------ Data provided

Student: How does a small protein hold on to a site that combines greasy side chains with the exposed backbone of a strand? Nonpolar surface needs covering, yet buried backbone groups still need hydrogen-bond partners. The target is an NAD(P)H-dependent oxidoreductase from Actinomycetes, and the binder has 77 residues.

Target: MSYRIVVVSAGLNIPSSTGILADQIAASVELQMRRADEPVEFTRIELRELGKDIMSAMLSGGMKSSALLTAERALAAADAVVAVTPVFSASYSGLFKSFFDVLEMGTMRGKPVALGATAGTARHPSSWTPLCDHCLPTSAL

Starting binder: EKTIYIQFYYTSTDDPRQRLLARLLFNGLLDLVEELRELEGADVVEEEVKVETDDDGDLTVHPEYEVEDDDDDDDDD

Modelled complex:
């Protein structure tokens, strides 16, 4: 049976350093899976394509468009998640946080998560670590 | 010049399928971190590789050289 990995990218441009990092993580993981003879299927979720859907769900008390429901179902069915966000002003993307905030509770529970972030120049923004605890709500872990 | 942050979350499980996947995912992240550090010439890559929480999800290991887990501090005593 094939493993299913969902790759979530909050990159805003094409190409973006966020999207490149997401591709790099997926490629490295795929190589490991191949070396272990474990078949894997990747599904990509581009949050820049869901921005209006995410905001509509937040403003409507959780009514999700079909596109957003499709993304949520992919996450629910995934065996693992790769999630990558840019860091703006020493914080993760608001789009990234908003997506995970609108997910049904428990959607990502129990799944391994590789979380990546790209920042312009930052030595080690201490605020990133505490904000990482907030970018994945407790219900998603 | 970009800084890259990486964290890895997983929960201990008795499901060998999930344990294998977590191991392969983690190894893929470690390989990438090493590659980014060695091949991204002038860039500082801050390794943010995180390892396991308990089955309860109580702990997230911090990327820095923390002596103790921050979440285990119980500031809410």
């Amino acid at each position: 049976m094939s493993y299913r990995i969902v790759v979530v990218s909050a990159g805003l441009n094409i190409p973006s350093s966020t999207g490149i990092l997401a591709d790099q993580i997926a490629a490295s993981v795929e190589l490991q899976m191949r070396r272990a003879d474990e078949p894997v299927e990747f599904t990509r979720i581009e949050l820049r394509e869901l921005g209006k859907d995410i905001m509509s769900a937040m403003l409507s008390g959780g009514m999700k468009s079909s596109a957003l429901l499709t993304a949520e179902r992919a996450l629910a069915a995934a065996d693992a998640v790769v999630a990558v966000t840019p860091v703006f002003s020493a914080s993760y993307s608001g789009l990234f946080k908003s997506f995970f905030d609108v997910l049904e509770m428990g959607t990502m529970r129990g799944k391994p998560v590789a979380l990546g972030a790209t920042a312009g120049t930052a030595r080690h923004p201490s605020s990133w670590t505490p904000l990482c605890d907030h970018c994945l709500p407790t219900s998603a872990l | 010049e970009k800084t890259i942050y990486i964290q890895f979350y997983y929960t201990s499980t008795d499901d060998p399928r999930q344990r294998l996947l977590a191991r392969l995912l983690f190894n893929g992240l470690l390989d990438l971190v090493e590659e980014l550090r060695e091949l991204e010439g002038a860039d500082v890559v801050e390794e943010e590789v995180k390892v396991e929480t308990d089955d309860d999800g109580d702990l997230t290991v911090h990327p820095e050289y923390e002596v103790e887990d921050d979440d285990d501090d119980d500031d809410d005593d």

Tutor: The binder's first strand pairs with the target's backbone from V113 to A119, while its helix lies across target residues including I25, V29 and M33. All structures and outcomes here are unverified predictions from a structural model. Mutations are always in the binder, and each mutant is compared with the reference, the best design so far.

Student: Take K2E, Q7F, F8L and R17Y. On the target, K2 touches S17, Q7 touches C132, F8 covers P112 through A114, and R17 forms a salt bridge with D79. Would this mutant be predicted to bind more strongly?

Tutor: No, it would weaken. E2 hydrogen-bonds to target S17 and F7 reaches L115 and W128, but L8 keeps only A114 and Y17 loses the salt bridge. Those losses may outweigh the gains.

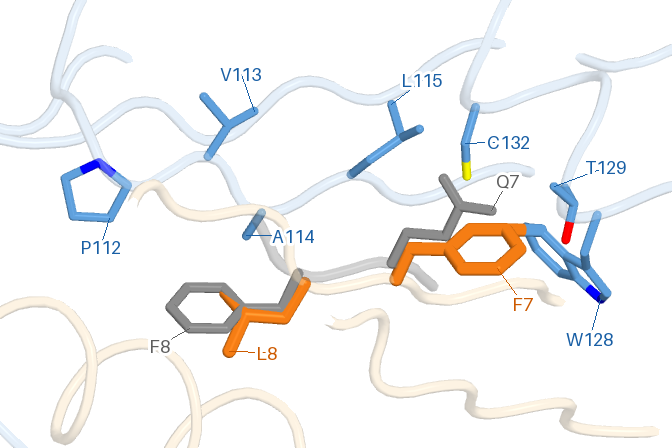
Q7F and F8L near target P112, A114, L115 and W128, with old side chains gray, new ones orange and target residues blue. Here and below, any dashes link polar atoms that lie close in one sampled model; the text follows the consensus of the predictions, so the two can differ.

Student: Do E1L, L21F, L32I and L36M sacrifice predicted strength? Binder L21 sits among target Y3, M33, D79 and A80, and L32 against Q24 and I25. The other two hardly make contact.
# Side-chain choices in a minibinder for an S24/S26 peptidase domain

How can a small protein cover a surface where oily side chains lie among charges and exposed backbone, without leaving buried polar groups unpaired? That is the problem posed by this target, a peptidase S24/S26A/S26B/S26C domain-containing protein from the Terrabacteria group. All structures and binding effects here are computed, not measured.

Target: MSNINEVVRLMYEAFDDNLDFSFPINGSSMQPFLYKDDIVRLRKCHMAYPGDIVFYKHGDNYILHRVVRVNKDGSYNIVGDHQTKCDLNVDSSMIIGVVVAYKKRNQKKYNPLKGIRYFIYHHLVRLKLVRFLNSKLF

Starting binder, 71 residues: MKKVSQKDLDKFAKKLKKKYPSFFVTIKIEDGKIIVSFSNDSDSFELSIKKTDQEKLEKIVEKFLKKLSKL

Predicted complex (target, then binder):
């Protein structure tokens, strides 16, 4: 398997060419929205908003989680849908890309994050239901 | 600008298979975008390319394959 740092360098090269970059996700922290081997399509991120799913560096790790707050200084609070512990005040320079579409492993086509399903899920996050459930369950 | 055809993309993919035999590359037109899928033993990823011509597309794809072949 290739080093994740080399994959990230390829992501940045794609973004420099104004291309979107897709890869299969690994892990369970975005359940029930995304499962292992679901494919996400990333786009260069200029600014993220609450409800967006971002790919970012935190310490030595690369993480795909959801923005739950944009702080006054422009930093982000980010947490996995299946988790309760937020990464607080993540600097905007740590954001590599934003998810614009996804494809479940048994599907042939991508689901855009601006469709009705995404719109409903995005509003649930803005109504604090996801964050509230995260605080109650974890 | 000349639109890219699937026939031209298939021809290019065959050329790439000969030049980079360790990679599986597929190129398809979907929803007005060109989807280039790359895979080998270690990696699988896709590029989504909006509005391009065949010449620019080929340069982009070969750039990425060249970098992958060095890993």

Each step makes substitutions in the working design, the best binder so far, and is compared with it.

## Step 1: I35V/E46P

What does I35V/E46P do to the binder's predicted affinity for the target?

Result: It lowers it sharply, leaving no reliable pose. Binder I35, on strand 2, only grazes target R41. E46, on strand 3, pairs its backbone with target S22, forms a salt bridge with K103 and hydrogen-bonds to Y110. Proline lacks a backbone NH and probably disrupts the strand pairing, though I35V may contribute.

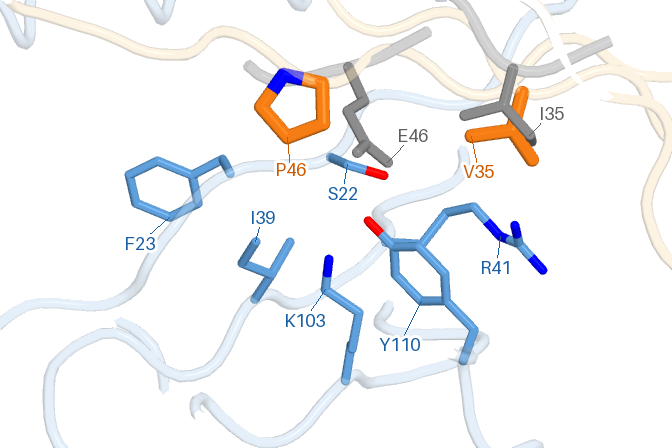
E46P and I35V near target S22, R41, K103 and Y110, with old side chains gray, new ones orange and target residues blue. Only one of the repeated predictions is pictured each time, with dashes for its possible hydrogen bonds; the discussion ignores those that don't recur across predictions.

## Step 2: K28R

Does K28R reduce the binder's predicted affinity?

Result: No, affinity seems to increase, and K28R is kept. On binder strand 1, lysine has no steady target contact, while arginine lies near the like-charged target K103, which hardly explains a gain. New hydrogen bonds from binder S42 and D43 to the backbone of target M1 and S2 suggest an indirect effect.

------------

§ **Your assignment**:
The answer is each line in which the word "complex" occurs, copied from the material above.

§ **Response area**:
Modelled complex:
Predicted complex (target, then binder):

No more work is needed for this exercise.